By A. Ananthalakshmi and Rozanna Latiff
KUALA LUMPUR (Reuters) – U.S. customs authorities on Friday lifted a two-year import ban on palm oil products made by Malaysia’s Sime Darby Plantation, after determining the goods were no longer produced with forced labour.
Goods made by Sime Darby Plantation, the world’s largest palm oil company by land size, have since December 2020 been blocked by U.S. Customs and Border Protection (CBP) from entering the United States over suspected abusive labour practices.
In response, Sime Darby Plantation appointed an ethical trade consultancy to audit its facilities, and last year set aside about $20 million to compensate current and former migrant workers who paid recruitment fees to secure jobs at the firm.
In a notice published on the U.S. Federal Register website on Friday, CBP said it had now “determined that the products were no longer being mined, produced, or manufactured wholly or in part with the use of convict, forced, or indentured labor by Sime Darby Plantation”, citing additional information it had received.
The finding applied to any products from the firm imported into the United States on or after Friday, the notice said.
The CBP did not specify what evidence it had received.
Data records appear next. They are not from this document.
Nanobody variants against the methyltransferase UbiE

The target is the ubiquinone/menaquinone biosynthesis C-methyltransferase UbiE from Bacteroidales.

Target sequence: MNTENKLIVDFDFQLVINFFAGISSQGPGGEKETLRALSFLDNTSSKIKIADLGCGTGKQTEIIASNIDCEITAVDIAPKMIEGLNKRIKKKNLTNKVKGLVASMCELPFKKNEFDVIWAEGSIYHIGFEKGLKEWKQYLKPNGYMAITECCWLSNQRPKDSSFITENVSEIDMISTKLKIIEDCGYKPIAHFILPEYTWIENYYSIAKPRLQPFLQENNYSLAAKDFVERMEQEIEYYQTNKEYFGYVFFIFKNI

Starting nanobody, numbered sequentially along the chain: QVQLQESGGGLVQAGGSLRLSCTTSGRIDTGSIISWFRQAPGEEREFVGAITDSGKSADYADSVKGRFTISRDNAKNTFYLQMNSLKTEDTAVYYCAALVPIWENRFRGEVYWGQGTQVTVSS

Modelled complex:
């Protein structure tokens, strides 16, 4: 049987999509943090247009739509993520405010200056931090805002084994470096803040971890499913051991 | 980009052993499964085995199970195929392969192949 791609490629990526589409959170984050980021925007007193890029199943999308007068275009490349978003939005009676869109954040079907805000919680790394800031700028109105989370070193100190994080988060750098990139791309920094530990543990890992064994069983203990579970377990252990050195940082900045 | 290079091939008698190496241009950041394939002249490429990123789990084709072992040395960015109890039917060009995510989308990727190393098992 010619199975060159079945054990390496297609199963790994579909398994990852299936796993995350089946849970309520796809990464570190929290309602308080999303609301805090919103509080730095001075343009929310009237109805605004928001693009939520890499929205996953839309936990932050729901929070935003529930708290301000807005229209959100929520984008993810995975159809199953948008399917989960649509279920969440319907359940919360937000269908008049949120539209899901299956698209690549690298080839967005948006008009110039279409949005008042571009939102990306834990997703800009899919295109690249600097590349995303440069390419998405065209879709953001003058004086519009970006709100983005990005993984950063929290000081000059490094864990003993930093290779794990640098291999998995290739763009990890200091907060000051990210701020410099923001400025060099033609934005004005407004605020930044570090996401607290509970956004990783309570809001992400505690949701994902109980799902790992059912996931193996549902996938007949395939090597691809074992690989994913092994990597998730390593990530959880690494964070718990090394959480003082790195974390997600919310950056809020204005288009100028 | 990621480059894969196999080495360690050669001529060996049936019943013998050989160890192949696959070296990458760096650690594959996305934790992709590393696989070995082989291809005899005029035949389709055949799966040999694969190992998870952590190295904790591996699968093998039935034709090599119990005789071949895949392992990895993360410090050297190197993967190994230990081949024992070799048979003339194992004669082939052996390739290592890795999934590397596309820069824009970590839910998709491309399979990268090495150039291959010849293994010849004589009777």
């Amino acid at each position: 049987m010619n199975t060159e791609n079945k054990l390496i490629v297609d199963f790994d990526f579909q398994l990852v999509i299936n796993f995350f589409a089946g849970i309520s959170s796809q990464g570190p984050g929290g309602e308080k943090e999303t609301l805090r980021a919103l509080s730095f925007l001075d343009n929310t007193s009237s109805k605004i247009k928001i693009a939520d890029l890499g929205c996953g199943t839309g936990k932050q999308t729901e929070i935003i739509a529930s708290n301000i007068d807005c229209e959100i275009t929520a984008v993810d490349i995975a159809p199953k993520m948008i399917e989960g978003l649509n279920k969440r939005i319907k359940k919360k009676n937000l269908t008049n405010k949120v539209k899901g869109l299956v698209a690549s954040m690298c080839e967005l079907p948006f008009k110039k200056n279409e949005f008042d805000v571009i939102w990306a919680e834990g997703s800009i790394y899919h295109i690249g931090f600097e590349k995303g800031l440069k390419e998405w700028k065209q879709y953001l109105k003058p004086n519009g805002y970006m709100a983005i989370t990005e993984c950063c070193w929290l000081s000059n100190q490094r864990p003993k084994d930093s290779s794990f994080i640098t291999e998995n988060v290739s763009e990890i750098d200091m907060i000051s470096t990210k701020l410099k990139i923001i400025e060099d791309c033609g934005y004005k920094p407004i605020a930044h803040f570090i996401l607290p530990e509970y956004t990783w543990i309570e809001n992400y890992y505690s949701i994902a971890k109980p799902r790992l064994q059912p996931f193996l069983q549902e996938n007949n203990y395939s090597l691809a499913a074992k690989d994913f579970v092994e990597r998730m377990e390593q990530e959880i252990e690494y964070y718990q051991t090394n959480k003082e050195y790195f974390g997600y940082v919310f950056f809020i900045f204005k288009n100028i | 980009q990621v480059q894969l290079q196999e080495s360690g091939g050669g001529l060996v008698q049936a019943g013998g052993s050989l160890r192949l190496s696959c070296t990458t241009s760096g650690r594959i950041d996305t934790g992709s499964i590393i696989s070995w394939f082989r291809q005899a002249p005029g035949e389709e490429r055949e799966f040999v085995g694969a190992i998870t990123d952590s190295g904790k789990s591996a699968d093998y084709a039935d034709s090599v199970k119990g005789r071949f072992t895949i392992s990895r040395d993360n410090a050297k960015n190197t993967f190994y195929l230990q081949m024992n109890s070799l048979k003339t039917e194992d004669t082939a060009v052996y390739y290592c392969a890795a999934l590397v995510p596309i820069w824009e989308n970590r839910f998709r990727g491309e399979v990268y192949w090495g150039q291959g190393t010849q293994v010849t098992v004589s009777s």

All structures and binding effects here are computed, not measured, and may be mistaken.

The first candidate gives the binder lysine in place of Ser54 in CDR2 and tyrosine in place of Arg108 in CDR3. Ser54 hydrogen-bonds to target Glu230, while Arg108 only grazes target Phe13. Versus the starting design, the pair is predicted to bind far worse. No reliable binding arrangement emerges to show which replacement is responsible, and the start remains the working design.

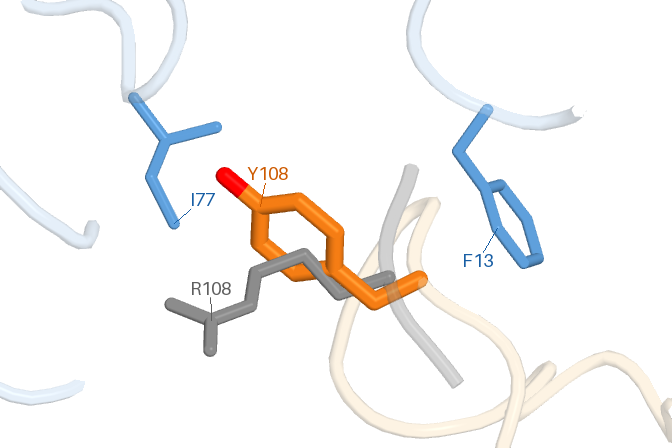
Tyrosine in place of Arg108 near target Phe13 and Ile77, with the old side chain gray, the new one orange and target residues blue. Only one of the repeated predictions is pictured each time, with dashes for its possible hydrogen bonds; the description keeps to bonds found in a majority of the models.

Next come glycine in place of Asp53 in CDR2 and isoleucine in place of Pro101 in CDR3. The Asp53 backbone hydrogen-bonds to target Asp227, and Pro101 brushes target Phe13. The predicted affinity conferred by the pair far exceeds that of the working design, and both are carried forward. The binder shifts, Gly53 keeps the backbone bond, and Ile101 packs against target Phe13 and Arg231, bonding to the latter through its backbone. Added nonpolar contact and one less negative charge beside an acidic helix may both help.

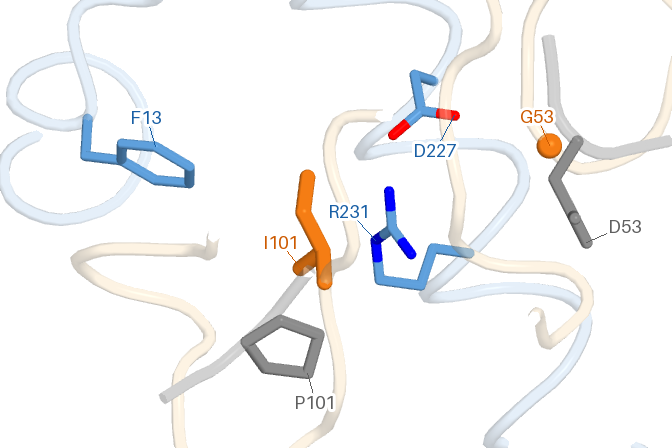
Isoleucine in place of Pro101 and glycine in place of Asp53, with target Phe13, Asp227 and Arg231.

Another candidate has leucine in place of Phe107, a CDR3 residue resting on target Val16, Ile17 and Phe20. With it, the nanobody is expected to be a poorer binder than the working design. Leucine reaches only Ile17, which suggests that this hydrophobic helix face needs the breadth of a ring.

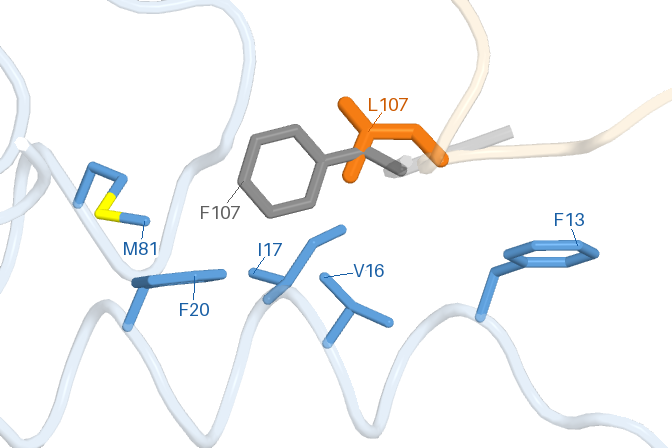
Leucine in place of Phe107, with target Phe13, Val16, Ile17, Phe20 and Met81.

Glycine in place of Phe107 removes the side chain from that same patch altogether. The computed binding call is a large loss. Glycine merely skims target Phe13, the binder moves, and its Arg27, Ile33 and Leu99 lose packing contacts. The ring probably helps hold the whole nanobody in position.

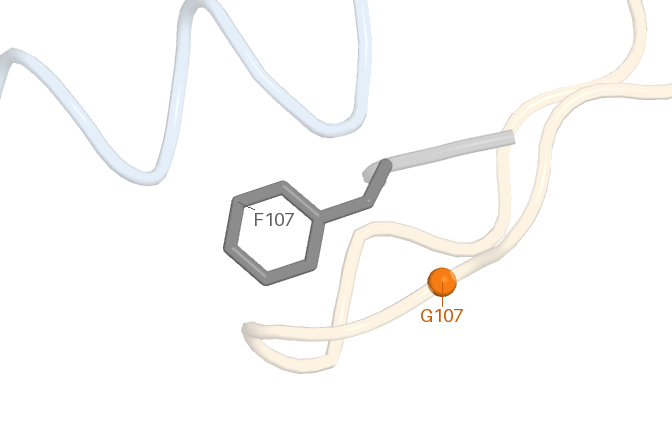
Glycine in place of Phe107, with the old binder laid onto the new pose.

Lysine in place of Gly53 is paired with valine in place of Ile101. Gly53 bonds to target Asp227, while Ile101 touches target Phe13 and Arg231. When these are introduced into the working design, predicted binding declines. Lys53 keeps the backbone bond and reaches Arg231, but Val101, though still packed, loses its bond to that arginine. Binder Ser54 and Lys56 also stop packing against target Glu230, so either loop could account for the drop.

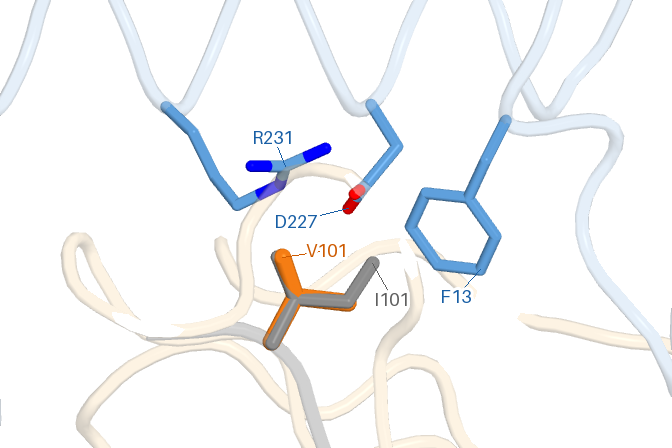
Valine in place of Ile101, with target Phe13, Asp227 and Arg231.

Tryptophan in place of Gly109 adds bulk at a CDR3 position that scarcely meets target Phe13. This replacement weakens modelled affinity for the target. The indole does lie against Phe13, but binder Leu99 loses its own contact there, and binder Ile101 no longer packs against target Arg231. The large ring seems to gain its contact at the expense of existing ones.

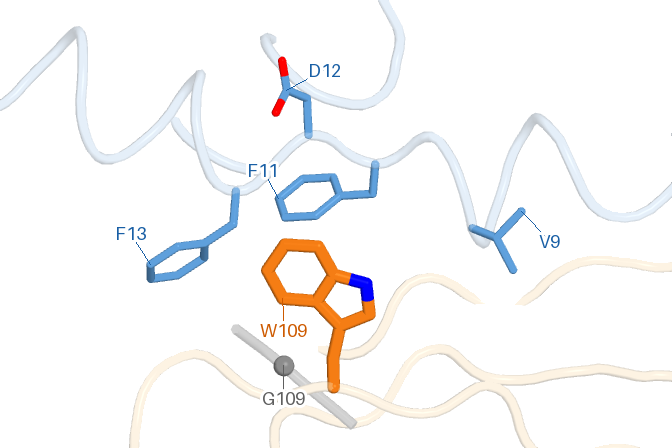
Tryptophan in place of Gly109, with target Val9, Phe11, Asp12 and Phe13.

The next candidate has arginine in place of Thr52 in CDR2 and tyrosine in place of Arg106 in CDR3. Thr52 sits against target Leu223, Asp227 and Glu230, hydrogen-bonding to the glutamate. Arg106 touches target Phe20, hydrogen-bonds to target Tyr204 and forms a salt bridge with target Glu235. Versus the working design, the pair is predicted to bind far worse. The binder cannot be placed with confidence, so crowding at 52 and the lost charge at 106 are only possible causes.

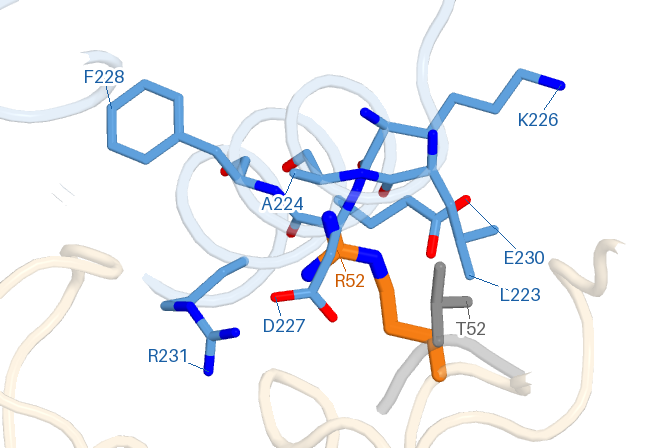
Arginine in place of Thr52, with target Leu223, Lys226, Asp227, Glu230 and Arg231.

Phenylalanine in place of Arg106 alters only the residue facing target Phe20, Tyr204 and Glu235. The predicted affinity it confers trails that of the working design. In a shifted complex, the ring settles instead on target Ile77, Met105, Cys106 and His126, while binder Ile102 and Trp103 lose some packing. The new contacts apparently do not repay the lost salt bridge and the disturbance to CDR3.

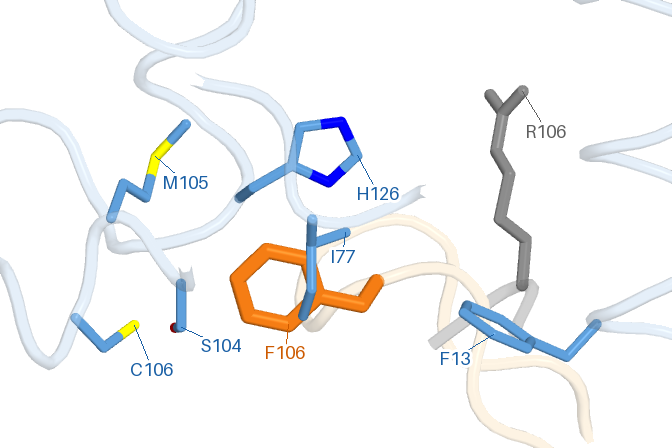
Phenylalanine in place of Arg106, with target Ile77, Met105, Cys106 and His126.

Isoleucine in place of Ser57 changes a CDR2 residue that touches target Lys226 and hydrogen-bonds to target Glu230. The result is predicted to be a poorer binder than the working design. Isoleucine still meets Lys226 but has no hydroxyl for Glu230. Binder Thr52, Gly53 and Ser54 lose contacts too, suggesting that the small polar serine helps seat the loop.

The agency did not immediately respond to a request for comment.
Sime Darby Plantation said the decision indicated CBP’s recognition of the firm’s efforts “in the last two years to review, revise and… upgrade its protocols for recruiting, managing and working with its workers”.
“Today, our commitment to all our stakeholders is vigilance and a continuing responsibility to produce palm oil that is free of forced labour,” the company’s Group Managing Director Mohamad Helmy Othman Basha said in a statement.
Shares of Sime Darby Plantation had eased 0.45% by market close on Friday.
Sime Darby Plantation is among eight Malaysian firms that have been banned by the United States in the past four years over forced labour allegations.
Malaysia in 2021 announced a government plan to eliminate abusive practices such as debt bondage, unhygienic dormitories for workers, and excessive overtime, by 2030.